After caustic debate between Democrats and Republicans, they
were unanimous: It was a canoe with four white men, Williams
in the bow, being greeted by the Indians. (The number of
Indians doesn't seem to have mattered.)
To do the natives good
Encased nearby is the book that has prompted the interest in
Williams's remarkable relations with the Indians. The book,
A Key into the Language of America, offers an insight
not only into Williams but also into the people, and country,
he encountered when he came to Narragansett Bay. Williams
wrote the book while sailing to England in 1643 to secure a
charter for his colony.
Of New England's winter, he writes: "The Nor West wind ...
comes over the cold frozen Land, and over many millions of
Loads of Snow; and yet the pure wholsomnesse of the Aire is
wonderfull, and the warmth of the Sunne, such in the sharpest
weather, that I have often seen the Natives Children runne
about starke naked in the coldest dayes, and the Indians men
and women lye by a Fire, in the Woods in the coldest nights,
and I have been often out my selfe such nights without fire,
mercifully, and wonderfully preserved."
By 1644, having obtained a charter for his colony, Williams
returns to Rhode Island and sets up a trading post at Cocumcussoc,
near today's Wickford. During the next decade, he will spend
months at a time here while his family remains in Providence.

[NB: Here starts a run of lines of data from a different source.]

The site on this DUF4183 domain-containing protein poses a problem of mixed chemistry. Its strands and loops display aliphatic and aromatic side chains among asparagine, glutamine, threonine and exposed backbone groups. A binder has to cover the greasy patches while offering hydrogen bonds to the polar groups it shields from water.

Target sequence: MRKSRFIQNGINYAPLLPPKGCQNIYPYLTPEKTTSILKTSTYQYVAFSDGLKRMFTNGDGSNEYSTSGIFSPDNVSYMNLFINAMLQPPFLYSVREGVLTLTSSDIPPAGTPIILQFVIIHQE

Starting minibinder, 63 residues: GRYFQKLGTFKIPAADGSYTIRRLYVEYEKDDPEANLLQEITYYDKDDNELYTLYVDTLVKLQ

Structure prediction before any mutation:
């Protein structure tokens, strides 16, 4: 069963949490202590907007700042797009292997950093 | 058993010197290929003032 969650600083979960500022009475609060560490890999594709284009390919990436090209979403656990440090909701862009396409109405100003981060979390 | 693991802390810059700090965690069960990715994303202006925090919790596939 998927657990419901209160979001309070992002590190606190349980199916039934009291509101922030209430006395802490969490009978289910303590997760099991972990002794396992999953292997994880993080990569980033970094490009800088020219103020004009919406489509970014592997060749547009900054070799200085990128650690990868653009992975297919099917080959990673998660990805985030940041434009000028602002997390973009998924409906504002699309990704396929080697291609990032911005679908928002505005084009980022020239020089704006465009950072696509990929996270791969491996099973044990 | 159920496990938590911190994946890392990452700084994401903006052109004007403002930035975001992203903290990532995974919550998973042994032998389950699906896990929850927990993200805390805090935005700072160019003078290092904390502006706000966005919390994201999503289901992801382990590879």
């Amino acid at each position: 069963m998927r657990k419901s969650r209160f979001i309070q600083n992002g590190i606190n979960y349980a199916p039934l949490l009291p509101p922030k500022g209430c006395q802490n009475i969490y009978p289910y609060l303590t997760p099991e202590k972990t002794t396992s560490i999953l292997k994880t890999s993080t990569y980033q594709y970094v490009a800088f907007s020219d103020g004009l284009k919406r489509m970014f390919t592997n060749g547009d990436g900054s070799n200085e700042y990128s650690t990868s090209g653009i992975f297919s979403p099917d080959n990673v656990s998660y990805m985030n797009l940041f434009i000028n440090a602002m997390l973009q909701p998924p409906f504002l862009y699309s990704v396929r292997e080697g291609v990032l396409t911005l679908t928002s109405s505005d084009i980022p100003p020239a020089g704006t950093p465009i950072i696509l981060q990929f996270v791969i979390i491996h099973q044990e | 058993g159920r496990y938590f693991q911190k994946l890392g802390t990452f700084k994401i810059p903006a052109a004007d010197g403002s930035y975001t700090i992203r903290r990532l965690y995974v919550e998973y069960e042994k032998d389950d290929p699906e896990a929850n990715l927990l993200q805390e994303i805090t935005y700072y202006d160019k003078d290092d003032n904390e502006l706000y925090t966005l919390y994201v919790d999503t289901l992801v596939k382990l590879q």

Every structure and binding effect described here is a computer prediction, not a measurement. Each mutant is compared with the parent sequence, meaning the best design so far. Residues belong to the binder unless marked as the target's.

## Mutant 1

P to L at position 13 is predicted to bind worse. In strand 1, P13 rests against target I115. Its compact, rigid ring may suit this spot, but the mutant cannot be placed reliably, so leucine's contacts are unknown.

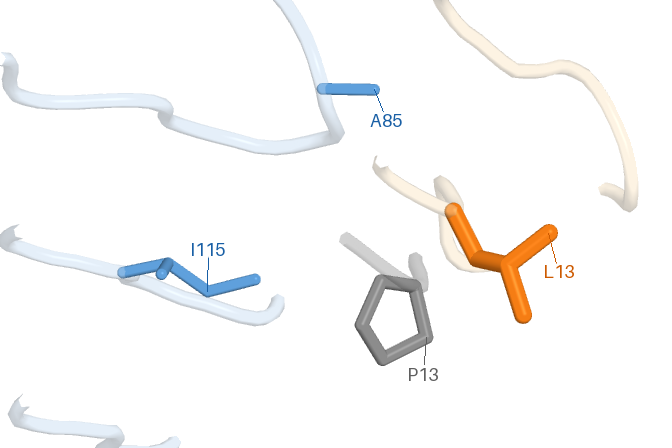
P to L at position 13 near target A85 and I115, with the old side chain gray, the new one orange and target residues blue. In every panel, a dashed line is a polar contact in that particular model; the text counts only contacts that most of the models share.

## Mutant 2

The Indians give him wampum and pelts in exchange for pots and
pans. He is among the few traders who refuse to deal in guns
or liquor.
"Though instrumental in keeping the peace on numerous occasions,"
the museum's commentary says, "Williams was unable to prevent
the outbread of King Philip's War, which led to the destruction
of Providence."
Legend, and it is a legend that historians say rings true,
records the "What cheer?" story this way:
In the spring of 1636, Governor Winslow of Plymouth, a friend
of Williams's, alerts Williams that he hasn't gone far enough
into the wilderness -- he is still in Massachusetts.
Concerning this event, Williams writes: "... and, having ...
a sense of God's merciful providence unto me in my distress
called the place Providence, I desire it might be a shelter
for persons distressed for conscience."
In a canoe, Williams crosses the Seekonk and lands near
Tockwotten Cove, and he is greeted by a band of Indians.
"What cheer, netop?" come the native American voices. It is
symbolic and significant, mixing the Elizabethan greeting
"What cheer?" with the Indian word netop, meaning
friend. Presumably Williams knew these Indians from earlier
crossings and had taught them "What cheer?" as they had
taught him netop.
After a brief stop on the slate rocks along the shore, Williams
and the Indians travel, by water, around the land jutting from
Foxes Hill (today's Fox Point) and go upriver to near the mouth
of the Moshassuck River. There, at a spring in a swampy area
by a large cove, they disembark and have a feast of boiled
bass (a delicacy), succotash, and corn.
Within two years, the Williamses' third child is born. They
call him Providence.
The Rhodes School pupils read a quotation from Williams on
the Aldrich House wall: "My soul's desire was to do the natives
good and to that end learn their language."